American businessman (1922–2010)

Leslie Buck (September 20, 1922 – April 26, 2010) was an American business executive and Holocaust survivor who designed the Anthora coffee cup, which has become an iconic symbol of New York City since its introduction in the 1960s.

==Early life==
Buck was born Laszlo Büch into a Jewish family on September 20, 1922, in Chust, Czechoslovakia (now part of Ukraine). Buck's parents were murdered during the Holocaust during World War II. Buck was imprisoned by the Nazis during the occupation, surviving his captivity at Auschwitz and Buchenwald concentration camps. Buck moved to the United States following World War II, settling in New York City. Once in the United States he adopted the anglicized name, "Leslie Buck."

==Career==
Buck partnered with his brother, Eugene, and ran an import-export business. The two brothers launched a paper cup maker based in Mount Vernon, New York called Premier Cup sometime in the late 1950s. Buck left the family business to take a position with a start-up paper cup manufacturer called the Sherri Cup Company during the mid-1960s.
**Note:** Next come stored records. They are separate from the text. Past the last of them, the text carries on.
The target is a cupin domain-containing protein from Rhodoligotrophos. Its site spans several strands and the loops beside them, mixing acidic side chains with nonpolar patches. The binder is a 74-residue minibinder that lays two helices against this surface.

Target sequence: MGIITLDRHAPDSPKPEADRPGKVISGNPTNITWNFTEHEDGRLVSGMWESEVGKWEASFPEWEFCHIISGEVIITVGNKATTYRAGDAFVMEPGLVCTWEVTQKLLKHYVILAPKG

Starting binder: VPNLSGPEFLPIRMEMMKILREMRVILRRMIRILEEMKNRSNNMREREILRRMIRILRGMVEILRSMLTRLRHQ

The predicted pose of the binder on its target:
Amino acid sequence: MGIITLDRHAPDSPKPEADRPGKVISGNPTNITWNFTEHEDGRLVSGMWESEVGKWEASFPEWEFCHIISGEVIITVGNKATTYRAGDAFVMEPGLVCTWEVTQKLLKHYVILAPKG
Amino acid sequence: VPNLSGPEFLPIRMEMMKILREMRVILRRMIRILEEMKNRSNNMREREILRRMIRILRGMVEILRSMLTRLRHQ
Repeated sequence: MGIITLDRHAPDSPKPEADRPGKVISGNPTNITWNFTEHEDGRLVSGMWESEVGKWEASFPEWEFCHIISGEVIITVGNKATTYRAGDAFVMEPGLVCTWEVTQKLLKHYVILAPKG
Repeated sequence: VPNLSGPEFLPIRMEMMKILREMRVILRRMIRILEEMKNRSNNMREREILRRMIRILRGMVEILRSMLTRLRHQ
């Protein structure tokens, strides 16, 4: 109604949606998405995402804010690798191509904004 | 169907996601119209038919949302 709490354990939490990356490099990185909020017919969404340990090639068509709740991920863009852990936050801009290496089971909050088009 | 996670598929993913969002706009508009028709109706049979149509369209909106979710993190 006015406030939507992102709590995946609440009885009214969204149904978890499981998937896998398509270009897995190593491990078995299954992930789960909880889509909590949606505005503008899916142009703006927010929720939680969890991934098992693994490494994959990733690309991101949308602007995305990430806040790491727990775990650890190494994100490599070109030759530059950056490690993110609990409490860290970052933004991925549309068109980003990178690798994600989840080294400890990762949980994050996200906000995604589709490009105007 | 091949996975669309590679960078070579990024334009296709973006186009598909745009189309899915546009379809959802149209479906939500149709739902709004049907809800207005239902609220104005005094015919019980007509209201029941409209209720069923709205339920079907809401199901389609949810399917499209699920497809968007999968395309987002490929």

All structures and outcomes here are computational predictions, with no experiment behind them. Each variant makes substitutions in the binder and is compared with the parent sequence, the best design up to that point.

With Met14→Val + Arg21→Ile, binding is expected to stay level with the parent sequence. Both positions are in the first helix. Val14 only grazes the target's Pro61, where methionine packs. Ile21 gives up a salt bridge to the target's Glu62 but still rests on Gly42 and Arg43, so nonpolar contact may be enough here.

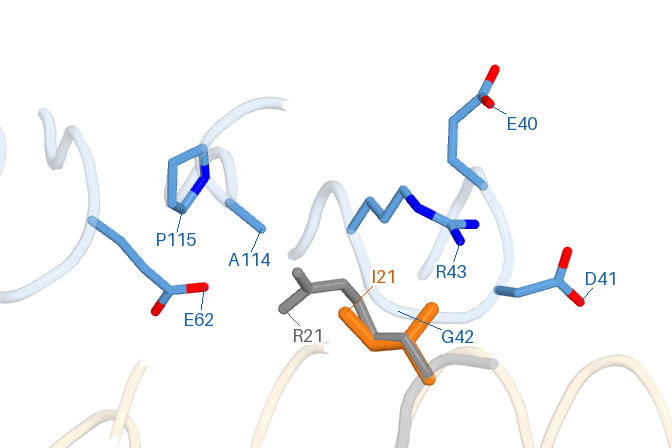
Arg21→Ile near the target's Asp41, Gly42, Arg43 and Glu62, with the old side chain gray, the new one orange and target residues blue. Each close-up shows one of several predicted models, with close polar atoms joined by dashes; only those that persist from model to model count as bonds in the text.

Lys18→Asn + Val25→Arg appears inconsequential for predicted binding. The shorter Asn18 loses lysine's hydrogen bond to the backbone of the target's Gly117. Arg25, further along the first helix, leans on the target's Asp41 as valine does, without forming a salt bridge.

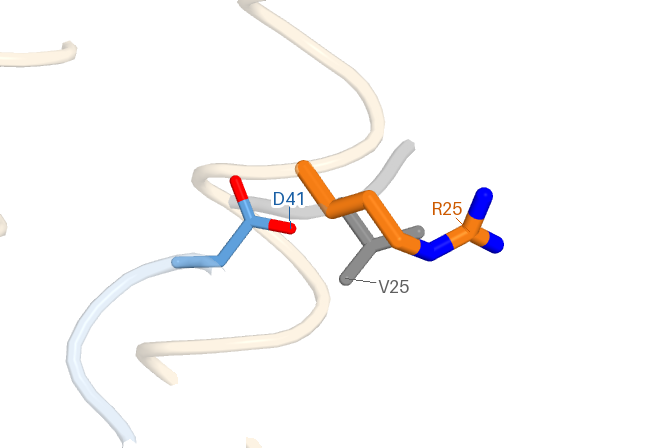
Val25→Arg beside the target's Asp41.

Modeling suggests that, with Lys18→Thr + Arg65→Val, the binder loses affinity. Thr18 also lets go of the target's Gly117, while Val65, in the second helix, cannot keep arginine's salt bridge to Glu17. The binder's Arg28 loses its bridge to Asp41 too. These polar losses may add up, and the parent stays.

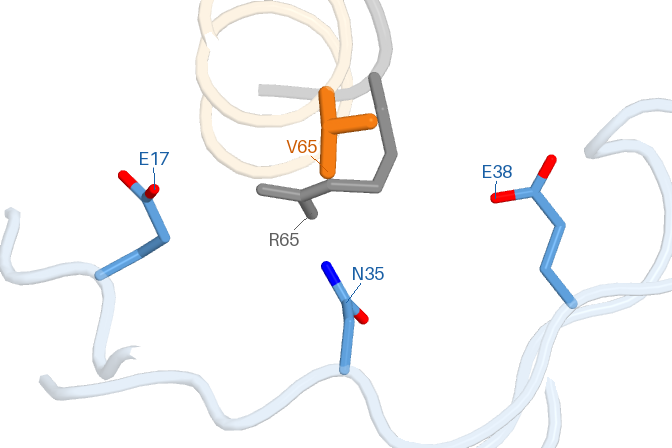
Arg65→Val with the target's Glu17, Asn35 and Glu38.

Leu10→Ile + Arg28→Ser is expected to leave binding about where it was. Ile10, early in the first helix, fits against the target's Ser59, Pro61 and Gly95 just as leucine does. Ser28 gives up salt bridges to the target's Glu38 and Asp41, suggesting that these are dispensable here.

He originally worked as Sherri Cup's sales manager, before becoming the company's marketing director.

===Anthora coffee cup===

As marketing director of Sherri, Buck wanted to get its products into New York City's diners and other eating establishments, many of which were owned by Greeks or Greek Americans. Buck designed the Anthora paper coffee cup with Greek themes to appeal to them. Leslie Buck retired from Sherri Cup in 1992. The company gave him 10,000 specially made Anthora cups, each with an inscription, to celebrate his retirement.

==Personal life==
Buck married Ella Farkas in 1949. They had two daughters and a son. At the time of his death, Buck lived in Glen Cove, New York and Delray Beach, Florida. He previously lived in Syosset, New York.

Buck died of Parkinson's disease at his home in Glen Cove on April 26, 2010, at the age of 87.